Clarice sabia que Ricardo sabia. Ricardo nunca disse que sabia. Clarice sentou-se no chão do quarto, apagou o cigarro. Deitou-se, enfim. Queria chorar, mas não chorou. Ricardo entrou. Clarice olhou Ricardo. Ricardo queria passar, Clarice deu passagem. No dia seguinte haveria festa, mais licor e mais brilhantes. Seria o dia mais importante do ano, o dia mais aguardado por todos. Ricardo queria que tudo fosse perfeito. Clarice levantou-se do chão, tirou o lápis preto, o vestido, o batom.

Clarice não queria.

------

Gostaria de agradecer a galera da edição pelos os comentários generosos!

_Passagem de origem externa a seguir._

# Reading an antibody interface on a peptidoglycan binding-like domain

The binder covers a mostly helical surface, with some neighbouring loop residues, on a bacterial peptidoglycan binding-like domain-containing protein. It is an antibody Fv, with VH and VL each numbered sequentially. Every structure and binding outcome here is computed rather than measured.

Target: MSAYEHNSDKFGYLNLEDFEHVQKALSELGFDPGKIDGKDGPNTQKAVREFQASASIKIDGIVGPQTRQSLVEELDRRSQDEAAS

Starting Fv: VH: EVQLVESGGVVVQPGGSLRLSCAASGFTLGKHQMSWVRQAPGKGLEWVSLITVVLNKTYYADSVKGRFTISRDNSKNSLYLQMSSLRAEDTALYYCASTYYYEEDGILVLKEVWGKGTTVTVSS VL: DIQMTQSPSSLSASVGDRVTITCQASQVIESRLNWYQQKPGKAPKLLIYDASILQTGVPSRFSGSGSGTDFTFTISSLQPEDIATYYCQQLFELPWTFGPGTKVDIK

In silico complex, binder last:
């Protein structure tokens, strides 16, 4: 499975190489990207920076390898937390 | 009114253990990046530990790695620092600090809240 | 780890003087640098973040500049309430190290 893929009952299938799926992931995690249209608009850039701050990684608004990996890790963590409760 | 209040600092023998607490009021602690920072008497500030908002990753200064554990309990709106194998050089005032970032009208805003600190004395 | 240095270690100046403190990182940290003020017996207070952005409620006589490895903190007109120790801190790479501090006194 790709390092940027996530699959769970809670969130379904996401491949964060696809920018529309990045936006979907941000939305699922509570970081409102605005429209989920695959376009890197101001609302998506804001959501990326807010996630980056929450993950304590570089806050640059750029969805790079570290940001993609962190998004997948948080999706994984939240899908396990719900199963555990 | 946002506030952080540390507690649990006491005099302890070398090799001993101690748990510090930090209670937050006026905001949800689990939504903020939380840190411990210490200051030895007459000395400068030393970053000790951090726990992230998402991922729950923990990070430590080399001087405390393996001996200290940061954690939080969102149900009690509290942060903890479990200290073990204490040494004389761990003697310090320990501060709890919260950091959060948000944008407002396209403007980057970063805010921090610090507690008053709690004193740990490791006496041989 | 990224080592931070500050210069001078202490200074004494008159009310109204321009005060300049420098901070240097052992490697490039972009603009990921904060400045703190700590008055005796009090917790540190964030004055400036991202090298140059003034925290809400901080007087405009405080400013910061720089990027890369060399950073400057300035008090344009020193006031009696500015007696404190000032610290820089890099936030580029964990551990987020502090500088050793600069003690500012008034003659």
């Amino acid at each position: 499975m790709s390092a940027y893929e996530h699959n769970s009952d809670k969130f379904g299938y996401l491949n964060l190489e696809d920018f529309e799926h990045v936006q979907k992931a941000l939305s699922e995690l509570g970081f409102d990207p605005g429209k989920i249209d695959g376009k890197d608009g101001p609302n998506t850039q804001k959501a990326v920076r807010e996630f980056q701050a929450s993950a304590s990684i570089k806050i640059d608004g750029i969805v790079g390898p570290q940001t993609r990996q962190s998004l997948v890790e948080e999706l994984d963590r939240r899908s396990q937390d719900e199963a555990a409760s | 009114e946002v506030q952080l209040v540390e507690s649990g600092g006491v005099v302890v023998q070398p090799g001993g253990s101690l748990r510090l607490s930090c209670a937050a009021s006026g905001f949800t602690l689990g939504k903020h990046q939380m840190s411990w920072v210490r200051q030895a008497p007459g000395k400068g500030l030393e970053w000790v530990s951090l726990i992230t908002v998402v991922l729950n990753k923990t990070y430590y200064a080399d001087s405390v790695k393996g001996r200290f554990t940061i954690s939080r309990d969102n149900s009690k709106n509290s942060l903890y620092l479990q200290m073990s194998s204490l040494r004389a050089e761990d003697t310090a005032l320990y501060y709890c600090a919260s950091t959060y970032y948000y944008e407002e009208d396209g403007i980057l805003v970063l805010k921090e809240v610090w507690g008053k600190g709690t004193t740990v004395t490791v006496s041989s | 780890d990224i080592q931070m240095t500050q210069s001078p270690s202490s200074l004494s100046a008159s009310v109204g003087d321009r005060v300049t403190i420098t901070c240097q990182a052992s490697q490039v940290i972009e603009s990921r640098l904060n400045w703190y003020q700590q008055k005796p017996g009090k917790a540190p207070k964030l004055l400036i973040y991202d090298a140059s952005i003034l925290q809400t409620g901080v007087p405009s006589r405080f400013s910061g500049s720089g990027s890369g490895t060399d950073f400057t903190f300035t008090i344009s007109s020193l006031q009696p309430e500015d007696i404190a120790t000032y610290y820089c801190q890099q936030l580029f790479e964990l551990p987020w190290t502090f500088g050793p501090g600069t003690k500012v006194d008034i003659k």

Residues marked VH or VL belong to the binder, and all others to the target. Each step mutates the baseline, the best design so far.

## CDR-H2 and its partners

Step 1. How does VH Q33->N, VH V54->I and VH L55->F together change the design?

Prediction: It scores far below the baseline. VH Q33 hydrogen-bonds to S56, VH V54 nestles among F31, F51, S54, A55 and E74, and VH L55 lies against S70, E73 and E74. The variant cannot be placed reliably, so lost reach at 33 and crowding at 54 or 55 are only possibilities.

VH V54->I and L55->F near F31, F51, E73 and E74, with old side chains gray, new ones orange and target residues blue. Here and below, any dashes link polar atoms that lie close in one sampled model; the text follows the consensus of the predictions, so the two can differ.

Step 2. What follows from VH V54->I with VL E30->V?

"Não foi apenas com desassombro que João Gabriel da Silva Ascenso enfrentou o desafio brutal de urdir uma historieta memorável a partir da ilustração ao lado, selecionada, diga-se, com bom gosto exemplar, pelo corpo de eruditos sustentados por piauí. Não. João Gabriel da Silva Ascenso também pôs em campo o talento que o Senhor, na Sua infinita munificência, lhe concedeu. A evidência não mente: estamos diante de um fenômeno maior. Não espantará se, ano que vem, esta feira literária dedicar mais de um colóquio à sua obra, que até lá, espera-se, já será mais extensa do que a de Josué Montello.*

* A bem da verdade, esta introdução foi escrita antes de escolhermos o vencedor. Por questões de prazo, deixamos em aberto apenas o nome do escriba. Diante do resultado, precisamos confessar: assim como Clarice, também não sabemos direito por que premiamos esse texto. Talvez por estarmos perplexos. Não se fala de outra coisa por aqui. Por todas as opalas de Teresina, que diabos Clarice sabia que Ricardo sabia mas Ricardo nunca disse que sabia? Precisamos saber. Quanto a Clarice, vão aqui algumas sugestões: divórcio, Lexotan, Frontal, Vicodin, Wellbutrin e, se nada disso der certo, eletrochoque. Ou um chacoalhão muito bem dado."

Fica aqui meu obrigado à Piauí e a todas as opalas de Teresina. Quanto às sugestões, fiquem certos de que Clarice tomará nota!